No es de extrañar que una película tan oscura y poco condescendiente como El cuchillo en el agua pusiera a su joven director en el punto de mira de las autoridades de la, por aquel entonces, República Popular de Polonia. Sin embargo, la buena labor tras la cámara del debutante le brindó una nominación al Óscar a la Mejor Película Extranjera y le permitió iniciar una carrera meteórica en Europa. La temprana autoconsciencia de la potente personalidad de Polanski como autor es manifiesta en este film, el cual, aun siendo una obra primeriza (y por tanto bastante imperfecta, principalmente por ser excesivamente manierista en su forma y por no llegar a las cotas de tensión que promete su excelente argumento), resulta un auténtico compendio de las constantes que Polanski desplegará de manera obsesiva a lo largo de sus títulos posteriores. Encontramos ya aquí, esbozados, elementos tan recurrentes en la filmografía polanskiana como la claustrofilia, el proceso de descomposición del matrimonio, la tensión sexual, el voyeurismo, el gusto por la humillación ajena, el conflicto triangular (en el que invariablemente se encuentran implicados dos hombres y una mujer), la infidelidad, y, cómo no, el enrarecimiento progresivo del ambiente, que culminará con el estallido de toda la violencia contenida hasta ese momento.
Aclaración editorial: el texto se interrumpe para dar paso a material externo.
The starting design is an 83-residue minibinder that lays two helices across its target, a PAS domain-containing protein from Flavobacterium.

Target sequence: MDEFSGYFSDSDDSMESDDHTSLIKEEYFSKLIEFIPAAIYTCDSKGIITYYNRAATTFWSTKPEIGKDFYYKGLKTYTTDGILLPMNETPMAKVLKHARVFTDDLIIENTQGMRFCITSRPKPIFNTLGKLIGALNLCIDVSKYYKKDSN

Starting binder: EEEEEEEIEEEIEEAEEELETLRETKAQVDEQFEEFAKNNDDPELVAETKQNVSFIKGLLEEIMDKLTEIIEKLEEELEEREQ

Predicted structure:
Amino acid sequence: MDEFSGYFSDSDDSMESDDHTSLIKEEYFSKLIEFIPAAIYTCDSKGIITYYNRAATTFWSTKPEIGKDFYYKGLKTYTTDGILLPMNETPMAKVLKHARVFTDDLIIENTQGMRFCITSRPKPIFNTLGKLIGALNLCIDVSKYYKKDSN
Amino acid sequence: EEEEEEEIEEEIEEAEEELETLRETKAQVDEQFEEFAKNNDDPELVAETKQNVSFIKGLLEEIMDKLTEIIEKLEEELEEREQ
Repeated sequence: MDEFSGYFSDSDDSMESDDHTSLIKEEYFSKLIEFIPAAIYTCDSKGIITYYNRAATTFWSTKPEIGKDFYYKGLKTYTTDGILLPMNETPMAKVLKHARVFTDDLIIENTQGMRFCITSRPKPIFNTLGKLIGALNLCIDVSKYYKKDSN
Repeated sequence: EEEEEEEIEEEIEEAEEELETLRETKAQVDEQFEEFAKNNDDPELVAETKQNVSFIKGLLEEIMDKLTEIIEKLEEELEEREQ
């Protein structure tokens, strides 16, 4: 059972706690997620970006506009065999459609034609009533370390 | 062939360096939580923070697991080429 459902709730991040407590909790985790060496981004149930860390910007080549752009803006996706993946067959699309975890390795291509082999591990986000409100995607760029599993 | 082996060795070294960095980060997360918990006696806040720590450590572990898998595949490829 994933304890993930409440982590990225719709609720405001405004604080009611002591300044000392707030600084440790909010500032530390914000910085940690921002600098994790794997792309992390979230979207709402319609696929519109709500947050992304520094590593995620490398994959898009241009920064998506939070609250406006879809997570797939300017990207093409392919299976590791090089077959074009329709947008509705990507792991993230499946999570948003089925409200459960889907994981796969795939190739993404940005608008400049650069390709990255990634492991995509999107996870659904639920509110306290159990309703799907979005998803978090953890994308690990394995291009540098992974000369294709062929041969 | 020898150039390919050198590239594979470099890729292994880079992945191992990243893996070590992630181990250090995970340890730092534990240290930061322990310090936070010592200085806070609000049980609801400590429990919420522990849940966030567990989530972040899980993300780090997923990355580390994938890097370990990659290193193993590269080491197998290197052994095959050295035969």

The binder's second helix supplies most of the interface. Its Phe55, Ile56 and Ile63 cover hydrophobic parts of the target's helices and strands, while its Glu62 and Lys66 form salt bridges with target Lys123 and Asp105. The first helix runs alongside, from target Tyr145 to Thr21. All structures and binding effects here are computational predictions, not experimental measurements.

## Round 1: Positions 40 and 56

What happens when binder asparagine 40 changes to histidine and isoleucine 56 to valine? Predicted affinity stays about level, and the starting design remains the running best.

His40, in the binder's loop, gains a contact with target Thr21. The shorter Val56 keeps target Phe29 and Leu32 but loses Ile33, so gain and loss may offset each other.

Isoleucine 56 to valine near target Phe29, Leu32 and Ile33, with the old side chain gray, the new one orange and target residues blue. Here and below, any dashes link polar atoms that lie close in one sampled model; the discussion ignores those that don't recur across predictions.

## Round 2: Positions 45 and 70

Si bien está lejos de los logros alcanzados por el autor en años venideros, El cuchillo en el agua se nos revela como una interesantísima opera prima en la que se atisba la habilidad latente de su director para transmitir inquietud y desazón en el espectador mediante el lenguaje cinematográfico. La apabullante mise en scène muestra un inteligente (y nada arbitrario) uso de los planos cortos y de la profundidad de campo que incide en la tensa relación que se establece entre los tres únicos personajes que habitan el film. Así pues, Polanski confirma su talento innato como cineasta, traducido aquí en su destreza para utilizar un buen número de llamativas angulaciones de cámara (en este sentido recuerda al Orson Welles más barroco) en un espacio reducidísimo con el fin de potenciar la tensión psicológica del relato y no por mero lucimiento estético (no en vano, Polanski se ha convertido con el tiempo en uno de los más capacitados creadores de suspense que ha dado la gran pantalla, siempre después de Hitchcock).